There’s your garden variety toxic work environment and then there’s the nuclear power plant toxic work environment. That is to say that Gabrielle Union’s experience on the set of America’s Got Talent leans toward the latter. According to an exclusive report by Variety, Union was subjected to “a very specific critique—that her rotating hair styles were ‘too black’ for the audience of AGT, a note she received over half a dozen times,” among other alleged transgressions by guests, hosts, and other staff working on the show. When a workplace becomes a breeding ground for intolerant, discriminatory behavior, fighting the good fight for yourself and others is infinitely important and incredibly hard.
Do you speak up? How do you speak up? Who do you speak up to? Not sure if you know this already, but we live in a country where such institutionalized discrimination is, well, an American institution. People fear their job security and reputation when deciding whether or not to come forward, worrying that their complaints will be rerouted or fall on deaf ears.

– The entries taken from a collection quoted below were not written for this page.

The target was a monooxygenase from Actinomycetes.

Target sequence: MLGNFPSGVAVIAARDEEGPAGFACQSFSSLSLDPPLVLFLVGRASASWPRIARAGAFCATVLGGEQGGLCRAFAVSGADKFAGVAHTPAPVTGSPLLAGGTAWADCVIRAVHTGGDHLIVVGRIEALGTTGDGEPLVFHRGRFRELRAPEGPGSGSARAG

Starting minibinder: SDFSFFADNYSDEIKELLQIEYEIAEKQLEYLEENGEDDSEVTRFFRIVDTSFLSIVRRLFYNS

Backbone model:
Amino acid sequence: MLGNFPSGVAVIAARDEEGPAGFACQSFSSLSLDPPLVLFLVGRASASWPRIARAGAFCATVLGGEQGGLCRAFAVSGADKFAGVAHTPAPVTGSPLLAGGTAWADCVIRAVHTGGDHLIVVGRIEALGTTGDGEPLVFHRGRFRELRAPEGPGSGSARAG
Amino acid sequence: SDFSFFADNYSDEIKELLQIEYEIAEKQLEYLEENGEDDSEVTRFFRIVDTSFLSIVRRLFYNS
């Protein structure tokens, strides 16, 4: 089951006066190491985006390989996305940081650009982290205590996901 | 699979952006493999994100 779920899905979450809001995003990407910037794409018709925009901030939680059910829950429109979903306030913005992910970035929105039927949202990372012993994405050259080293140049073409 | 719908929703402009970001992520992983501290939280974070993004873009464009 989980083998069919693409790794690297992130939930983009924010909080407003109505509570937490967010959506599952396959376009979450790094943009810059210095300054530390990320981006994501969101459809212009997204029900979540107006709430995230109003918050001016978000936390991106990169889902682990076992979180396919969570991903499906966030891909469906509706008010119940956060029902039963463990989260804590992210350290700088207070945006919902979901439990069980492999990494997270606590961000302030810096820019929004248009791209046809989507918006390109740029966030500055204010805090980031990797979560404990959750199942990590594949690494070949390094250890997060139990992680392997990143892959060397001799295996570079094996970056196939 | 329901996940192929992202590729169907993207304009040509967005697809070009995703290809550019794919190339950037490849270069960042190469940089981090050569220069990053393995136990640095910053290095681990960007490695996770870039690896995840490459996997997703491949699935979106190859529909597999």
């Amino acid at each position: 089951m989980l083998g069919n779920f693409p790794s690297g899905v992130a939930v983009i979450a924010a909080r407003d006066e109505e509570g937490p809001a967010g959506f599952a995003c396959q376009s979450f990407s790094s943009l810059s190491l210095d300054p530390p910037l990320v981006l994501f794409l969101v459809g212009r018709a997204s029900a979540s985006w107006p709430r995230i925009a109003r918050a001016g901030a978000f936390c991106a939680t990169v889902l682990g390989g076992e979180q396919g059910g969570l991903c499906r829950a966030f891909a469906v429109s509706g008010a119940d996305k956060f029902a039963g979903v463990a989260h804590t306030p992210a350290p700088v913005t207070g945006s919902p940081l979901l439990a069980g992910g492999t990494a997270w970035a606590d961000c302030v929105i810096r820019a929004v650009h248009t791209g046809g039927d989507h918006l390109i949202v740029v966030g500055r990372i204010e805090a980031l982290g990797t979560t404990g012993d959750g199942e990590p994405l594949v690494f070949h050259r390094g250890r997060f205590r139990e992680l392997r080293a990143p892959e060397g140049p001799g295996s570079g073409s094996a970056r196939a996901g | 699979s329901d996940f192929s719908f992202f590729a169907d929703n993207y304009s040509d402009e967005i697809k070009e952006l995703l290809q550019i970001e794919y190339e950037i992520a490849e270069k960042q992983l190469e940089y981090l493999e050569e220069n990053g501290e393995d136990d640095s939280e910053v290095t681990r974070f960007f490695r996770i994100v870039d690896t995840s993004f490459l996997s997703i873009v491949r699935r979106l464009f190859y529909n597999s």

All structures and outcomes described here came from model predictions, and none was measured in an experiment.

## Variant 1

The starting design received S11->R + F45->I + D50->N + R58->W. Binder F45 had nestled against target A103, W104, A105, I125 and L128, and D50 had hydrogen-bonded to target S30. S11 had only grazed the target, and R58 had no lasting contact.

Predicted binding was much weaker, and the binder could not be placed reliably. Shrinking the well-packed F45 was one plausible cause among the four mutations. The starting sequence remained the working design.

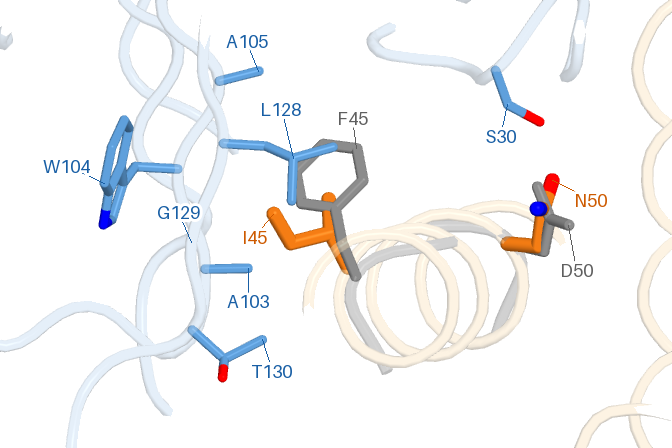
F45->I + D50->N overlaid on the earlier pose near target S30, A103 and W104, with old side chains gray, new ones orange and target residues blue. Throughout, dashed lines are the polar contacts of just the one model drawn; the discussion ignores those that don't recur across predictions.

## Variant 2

“While on book tour, I traveled to 26 cities, and in every state, I heard stories of Black women being discriminated against due to their hairstyles to the simple usage of their government names,” Minda Harts, educator, consultant, and author of The Memo: What Women of Color Need to Know to Secure a Seat at the Table, reports Fortune. “And whenever they tried speaking out on those workplace inequalities, they were met with opposition.”

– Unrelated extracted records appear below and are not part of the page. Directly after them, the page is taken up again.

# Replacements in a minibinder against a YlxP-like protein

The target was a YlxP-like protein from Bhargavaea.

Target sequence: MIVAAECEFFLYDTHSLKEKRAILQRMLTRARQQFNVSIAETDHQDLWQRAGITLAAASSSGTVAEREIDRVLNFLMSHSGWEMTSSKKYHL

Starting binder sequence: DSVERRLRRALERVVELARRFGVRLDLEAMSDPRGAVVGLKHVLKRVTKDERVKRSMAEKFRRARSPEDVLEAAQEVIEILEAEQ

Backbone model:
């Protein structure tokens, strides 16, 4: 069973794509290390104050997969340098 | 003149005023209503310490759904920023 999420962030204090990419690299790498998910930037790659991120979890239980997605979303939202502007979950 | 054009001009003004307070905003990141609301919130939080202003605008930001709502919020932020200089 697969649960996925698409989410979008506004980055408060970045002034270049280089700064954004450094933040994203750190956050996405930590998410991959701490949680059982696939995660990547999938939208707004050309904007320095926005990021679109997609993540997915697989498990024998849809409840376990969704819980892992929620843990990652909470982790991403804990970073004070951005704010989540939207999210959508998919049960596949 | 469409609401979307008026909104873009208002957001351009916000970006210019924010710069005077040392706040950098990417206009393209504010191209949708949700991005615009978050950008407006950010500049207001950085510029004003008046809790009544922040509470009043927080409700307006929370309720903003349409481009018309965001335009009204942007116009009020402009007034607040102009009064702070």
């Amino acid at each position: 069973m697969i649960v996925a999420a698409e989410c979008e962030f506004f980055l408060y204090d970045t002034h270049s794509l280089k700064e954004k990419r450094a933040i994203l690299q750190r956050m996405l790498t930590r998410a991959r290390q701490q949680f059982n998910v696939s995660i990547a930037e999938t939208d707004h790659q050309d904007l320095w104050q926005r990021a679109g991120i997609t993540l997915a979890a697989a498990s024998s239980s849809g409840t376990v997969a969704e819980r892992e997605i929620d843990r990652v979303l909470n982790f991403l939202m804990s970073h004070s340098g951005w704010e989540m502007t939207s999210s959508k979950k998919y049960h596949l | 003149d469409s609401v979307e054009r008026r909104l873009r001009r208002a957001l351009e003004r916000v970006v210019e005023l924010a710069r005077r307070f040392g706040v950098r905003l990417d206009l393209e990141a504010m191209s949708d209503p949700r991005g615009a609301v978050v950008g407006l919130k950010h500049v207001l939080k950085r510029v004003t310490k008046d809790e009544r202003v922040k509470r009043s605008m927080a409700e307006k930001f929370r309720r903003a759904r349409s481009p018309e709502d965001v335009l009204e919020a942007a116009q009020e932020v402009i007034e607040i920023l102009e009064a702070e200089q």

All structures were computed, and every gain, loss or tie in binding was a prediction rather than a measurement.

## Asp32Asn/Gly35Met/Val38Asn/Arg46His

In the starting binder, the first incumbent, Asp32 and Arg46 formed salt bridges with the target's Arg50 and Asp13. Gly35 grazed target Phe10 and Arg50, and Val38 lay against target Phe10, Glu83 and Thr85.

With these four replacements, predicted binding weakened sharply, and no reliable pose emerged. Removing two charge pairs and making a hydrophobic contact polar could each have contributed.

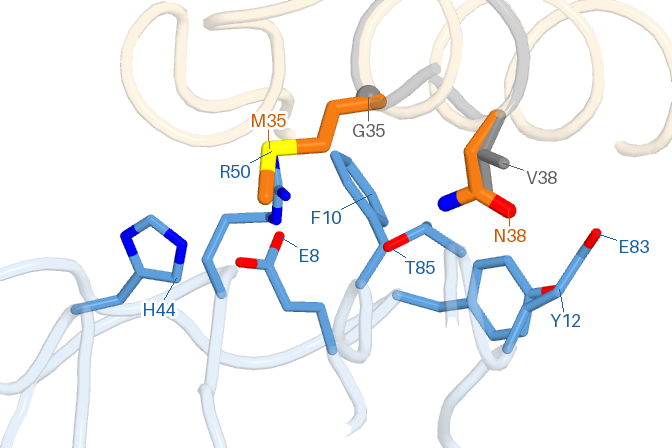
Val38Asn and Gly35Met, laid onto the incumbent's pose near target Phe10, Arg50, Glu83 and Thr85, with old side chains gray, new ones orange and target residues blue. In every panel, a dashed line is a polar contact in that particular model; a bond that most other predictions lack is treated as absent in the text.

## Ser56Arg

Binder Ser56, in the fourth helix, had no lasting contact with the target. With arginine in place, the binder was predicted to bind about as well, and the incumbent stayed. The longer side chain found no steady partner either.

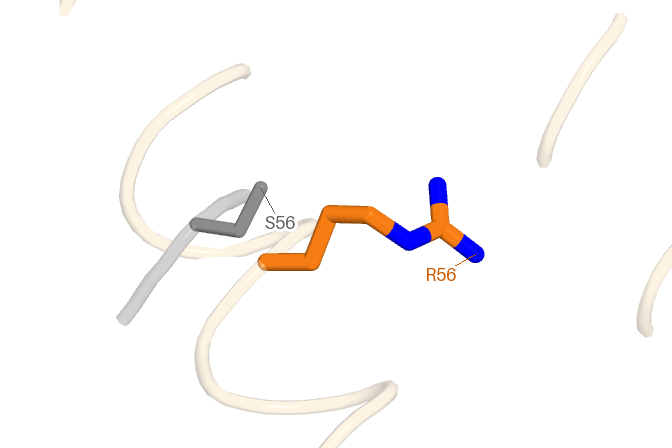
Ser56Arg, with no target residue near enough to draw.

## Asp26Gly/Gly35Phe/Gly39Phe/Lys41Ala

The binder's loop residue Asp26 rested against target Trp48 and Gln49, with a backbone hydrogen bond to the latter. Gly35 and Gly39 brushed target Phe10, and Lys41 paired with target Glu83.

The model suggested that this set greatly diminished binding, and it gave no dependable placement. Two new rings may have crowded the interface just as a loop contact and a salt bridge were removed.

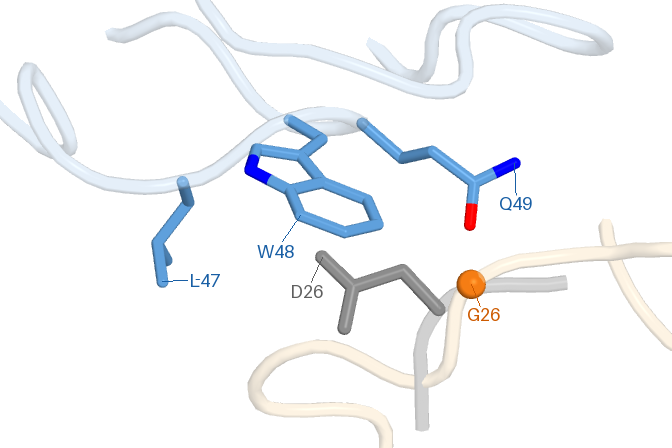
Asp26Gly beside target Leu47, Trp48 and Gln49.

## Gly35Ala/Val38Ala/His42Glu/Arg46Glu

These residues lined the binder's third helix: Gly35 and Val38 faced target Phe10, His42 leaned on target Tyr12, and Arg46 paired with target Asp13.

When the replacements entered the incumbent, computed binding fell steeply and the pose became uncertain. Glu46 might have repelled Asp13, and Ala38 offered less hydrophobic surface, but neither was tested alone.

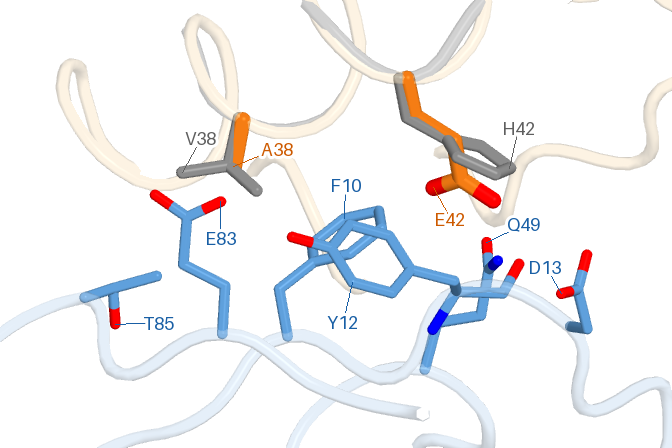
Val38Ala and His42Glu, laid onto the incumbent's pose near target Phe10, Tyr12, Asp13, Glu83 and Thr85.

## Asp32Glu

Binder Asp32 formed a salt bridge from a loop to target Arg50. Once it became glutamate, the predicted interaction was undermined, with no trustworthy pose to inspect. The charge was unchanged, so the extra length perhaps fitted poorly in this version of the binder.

“It’s unfortunate to hear what Gabrielle Union went through, and it hit home because we know exactly what she is experiencing because that’s our experience too,” said Harts.
When faced with discrimination or harassment in the workplace, speaking up becomes a complicated and exhausting matter. If you’re planning to speak up, however, career coach Maggie Mistal does have some advice: speak with an attorney and fight with specificity.
“From attorneys I’ve talked to, they recommend the individual keep a log of the situations, comments, and that he or she feels are creating a toxic work environment—literally tracking date, time, location, who said what, and so on,” says Mistal.
Such contemporaneous notes can help build the case that the workplace is legitimately toxic and establish credibility. Yes, it is deeply frustrating to live in a society where distress can’t simply be believed and trusted. But providing accounts that support an overall toxic environment is the first step in fighting a larger case.
That being said, Mistal notes that it can be challenging regardless; sometimes going through HR and the Powers That Be drags the process on indefinitely. Take note of whether you’re having problems with a specific person (say, that one colleague and their inappropriate jokes) versus the environment as a whole—a situation where you might address the issue firmly and directly.
No matter what, it’s a difficult situation to be in and we only hope you can keep your spirits up, your pen ready, and your eyes peeled for a job that’ll treat you with absolute respect.